→ Provided data
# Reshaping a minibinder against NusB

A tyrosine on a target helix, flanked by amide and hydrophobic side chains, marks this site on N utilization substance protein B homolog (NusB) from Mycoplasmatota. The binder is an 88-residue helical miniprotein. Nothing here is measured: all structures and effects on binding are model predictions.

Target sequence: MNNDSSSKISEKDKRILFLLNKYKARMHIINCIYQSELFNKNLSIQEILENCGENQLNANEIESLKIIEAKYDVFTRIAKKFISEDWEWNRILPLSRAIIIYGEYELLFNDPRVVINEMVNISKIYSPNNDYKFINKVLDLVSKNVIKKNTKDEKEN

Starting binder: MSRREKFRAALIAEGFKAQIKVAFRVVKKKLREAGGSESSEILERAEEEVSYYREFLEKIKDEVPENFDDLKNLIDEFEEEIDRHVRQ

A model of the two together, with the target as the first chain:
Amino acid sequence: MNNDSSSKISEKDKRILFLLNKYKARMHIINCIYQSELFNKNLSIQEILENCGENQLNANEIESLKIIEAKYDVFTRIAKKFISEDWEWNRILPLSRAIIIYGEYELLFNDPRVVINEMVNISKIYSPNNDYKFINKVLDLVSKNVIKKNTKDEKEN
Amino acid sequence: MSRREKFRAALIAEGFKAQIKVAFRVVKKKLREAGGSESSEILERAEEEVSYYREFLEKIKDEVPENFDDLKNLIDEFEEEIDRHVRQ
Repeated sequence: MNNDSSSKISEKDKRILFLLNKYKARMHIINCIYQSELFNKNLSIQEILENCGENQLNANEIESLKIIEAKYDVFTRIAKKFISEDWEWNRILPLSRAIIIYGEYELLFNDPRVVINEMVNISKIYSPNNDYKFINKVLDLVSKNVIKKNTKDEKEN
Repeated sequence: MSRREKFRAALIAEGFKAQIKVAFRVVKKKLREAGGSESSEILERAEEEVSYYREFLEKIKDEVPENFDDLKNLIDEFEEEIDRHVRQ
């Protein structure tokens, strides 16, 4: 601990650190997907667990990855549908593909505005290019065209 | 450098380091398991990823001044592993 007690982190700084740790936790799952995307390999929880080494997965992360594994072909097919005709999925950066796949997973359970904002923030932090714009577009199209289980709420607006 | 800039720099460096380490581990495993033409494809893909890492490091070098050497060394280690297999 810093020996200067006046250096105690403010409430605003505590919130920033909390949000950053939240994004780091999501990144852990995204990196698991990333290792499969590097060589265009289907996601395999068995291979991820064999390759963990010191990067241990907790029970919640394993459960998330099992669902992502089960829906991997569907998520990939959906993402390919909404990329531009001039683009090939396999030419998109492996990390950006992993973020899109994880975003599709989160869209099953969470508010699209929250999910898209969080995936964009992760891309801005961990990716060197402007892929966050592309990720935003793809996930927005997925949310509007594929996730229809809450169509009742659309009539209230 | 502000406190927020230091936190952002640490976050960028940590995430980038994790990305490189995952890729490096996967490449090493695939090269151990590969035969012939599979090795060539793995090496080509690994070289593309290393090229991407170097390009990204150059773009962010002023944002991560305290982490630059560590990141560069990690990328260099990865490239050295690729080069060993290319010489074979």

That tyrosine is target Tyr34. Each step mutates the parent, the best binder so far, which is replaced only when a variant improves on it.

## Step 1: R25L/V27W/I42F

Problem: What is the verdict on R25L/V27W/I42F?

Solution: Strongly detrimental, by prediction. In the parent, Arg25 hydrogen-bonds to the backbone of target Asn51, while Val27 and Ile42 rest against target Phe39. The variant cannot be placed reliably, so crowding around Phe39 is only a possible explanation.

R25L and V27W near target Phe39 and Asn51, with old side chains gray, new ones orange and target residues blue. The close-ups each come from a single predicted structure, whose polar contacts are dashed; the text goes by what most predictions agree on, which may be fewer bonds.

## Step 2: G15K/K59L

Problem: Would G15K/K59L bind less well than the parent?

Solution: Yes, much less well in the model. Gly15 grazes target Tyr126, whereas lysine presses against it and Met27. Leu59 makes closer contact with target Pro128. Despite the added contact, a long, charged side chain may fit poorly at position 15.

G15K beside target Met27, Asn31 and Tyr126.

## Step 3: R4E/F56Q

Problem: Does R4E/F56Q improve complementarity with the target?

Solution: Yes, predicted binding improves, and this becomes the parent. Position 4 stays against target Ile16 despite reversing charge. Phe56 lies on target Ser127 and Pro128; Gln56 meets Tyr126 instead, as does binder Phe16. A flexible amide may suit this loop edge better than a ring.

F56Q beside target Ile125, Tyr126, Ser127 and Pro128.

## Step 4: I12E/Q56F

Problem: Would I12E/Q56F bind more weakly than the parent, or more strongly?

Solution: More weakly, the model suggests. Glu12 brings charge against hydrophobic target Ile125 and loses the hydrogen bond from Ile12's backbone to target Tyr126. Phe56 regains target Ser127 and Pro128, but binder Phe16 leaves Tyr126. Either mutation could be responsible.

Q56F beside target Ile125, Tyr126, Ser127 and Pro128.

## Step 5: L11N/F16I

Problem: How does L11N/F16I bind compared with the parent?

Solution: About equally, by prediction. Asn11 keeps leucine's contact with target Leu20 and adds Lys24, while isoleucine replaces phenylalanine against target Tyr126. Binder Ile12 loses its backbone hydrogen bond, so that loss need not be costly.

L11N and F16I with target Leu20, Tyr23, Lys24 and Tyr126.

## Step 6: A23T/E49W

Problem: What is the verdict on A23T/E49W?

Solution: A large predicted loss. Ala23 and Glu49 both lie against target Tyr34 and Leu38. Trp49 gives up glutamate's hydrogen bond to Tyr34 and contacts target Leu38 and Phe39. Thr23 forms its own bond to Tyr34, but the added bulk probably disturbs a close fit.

→ Your objective
Whenever the word "chains" appears in a line of the listing, report that line.

→ Finished exercise
A tyrosine on a target helix, flanked by amide and hydrophobic side chains, marks this site on N utilization substance protein B homolog (NusB) from Mycoplasmatota. The binder is an 88-residue helical miniprotein. Nothing here is measured: all structures and effects on binding are model predictions.
R25L and V27W near target Phe39 and Asn51, with old side chains gray, new ones orange and target residues blue. The close-ups each come from a single predicted structure, whose polar contacts are dashed; the text goes by what most predictions agree on, which may be fewer bonds.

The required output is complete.